Amazon’s stock is sliding hard, down about 18% since February 2, 2026, shaving roughly $450 billion from its market value. The company is targeting about $200 billion this year to expand AI infrastructure, with peers Alphabet, Microsoft, and Meta eyeing even larger AI capex. Investors are parsing how this spend translates into returns and long-run cash flow.

Amazon’s $450B Drawdown Tests Mega‑Cap Tech Valuations

Key Takeaways

  • Amazon is down roughly 18% since February 2, 2026, costing about $450 billion in market value
  • Amazon plans about $200 billion in AI-related capex this year focused on data centers, chips, and networking gear
  • Peers Alphabet, Microsoft, and Meta could approach $700 billion in AI-related capex this year
  • A 10th red day would set a longest streak since 1997; a nine‑day drop would be the worst since 2006
  • Analysts say the move reflects how AI investments affect returns and cash flow, while AWS executives defend the spend as ROIC-positive long run

People Involved

  • Andy Jassy Amazon CEO
  • Matt Garman AWS Executive

Entities Involved

  • Amazon.com, Inc. (AMZN) Megacap tech company
  • Alphabet Inc. (GOOGL) AI capex peer
  • Microsoft Corp. (MSFT) AI capex peer
  • Meta Platforms, Inc. (META) AI capex peer

MarketMoodz Analysis

Investors should expect higher volatility in mega-cap tech equities as AI infrastructure spending reorders cash flow expectations. If AWS profitability slows or ROI underwhelms, valuation multiples could compress further.

Historically, big-tech cycles of heavy capex have often re-rated valuations before returns catch up, underscoring the tension between near-term profitability and long-run ROIC gains.
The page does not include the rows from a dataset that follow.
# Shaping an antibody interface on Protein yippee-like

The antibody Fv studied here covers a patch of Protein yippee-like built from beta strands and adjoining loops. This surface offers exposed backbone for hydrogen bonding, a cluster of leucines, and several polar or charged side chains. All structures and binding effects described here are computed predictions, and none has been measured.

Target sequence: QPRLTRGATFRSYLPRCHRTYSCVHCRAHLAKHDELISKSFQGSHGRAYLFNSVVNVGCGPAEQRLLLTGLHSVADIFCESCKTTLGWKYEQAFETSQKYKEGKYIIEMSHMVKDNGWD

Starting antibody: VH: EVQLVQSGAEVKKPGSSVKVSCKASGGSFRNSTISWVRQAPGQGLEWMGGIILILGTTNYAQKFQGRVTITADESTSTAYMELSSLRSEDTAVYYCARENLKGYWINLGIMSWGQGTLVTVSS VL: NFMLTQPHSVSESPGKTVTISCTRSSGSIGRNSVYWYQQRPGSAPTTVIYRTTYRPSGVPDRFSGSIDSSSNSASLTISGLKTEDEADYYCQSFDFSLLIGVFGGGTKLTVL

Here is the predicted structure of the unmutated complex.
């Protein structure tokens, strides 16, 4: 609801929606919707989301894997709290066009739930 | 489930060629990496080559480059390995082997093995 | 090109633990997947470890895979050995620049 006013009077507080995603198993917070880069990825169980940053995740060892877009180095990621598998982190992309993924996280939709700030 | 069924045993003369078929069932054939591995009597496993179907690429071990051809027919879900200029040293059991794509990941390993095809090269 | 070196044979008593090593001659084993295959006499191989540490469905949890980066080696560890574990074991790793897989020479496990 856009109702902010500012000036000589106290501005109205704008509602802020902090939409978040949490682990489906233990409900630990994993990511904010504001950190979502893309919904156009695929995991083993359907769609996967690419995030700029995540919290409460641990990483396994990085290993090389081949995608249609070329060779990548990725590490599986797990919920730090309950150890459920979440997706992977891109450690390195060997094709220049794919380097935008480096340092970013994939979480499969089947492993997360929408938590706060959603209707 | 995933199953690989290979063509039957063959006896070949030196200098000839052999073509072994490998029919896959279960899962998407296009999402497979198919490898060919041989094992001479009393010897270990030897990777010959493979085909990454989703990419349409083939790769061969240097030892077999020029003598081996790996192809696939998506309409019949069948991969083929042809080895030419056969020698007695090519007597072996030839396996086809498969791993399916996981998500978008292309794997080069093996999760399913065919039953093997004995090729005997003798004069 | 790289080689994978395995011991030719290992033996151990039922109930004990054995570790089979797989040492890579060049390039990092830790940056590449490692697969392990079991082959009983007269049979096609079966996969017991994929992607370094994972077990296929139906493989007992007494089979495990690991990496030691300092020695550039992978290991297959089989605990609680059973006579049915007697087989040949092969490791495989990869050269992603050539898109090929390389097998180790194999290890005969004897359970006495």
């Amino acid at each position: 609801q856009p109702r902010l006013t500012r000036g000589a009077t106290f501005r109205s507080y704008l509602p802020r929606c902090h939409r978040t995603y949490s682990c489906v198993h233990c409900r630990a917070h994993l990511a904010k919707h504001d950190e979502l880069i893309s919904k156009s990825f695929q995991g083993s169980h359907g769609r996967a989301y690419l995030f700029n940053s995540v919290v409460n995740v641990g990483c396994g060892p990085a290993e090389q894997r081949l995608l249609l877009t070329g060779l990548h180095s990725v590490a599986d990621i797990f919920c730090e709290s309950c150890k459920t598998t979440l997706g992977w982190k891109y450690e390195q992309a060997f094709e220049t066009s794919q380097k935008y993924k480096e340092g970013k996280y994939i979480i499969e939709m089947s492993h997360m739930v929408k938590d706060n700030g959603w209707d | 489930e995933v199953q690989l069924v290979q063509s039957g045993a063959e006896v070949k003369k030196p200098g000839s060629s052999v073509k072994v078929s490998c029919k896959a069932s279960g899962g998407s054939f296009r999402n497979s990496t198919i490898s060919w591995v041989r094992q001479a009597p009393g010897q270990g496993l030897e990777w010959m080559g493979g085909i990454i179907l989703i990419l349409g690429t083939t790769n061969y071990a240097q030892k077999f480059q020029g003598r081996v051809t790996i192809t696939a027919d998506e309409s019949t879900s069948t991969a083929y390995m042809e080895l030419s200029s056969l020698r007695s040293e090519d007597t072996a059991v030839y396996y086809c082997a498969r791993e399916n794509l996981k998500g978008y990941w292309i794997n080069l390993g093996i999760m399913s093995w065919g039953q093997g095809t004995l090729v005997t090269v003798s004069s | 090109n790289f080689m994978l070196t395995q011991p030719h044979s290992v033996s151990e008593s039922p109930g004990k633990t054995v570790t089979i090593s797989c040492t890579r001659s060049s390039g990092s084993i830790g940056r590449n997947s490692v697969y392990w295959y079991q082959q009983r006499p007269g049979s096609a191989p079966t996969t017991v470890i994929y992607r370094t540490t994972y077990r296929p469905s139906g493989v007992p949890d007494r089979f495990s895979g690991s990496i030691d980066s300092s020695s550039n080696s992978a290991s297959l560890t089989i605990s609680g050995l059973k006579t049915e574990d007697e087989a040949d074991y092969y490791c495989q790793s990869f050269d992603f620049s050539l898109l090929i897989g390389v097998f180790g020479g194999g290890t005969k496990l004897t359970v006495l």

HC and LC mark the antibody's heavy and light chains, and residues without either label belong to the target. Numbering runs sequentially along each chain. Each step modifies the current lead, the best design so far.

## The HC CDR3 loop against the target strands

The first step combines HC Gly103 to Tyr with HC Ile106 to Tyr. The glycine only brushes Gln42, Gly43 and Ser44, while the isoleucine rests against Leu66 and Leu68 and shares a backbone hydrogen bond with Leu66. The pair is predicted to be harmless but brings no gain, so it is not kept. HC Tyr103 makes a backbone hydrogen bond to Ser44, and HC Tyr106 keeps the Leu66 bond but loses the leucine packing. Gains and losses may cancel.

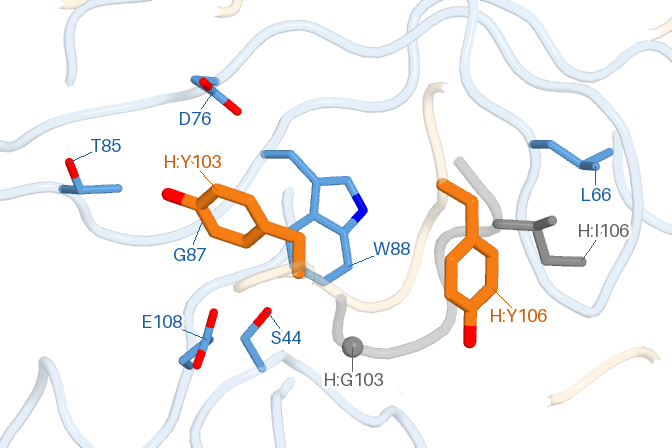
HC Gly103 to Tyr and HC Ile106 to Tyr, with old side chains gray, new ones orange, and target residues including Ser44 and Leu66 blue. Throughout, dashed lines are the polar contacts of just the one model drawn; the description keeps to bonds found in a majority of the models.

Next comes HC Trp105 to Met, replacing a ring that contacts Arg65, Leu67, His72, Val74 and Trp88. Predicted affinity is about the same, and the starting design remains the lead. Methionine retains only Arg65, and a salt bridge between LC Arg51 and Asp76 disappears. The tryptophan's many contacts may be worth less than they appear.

The 1997 and 2006 reference points illustrate how drawdowns can precede a re-acceleration if fundamentals improve.

What to watch next: quarterly earnings trajectories for AWS, any shifts in profitability, regulatory risk developments, and hedging activity; institutions may recalibrate rebalancing and risk-parity exposures, while individual investors should monitor how AI capex could influence profitability and stock volatility.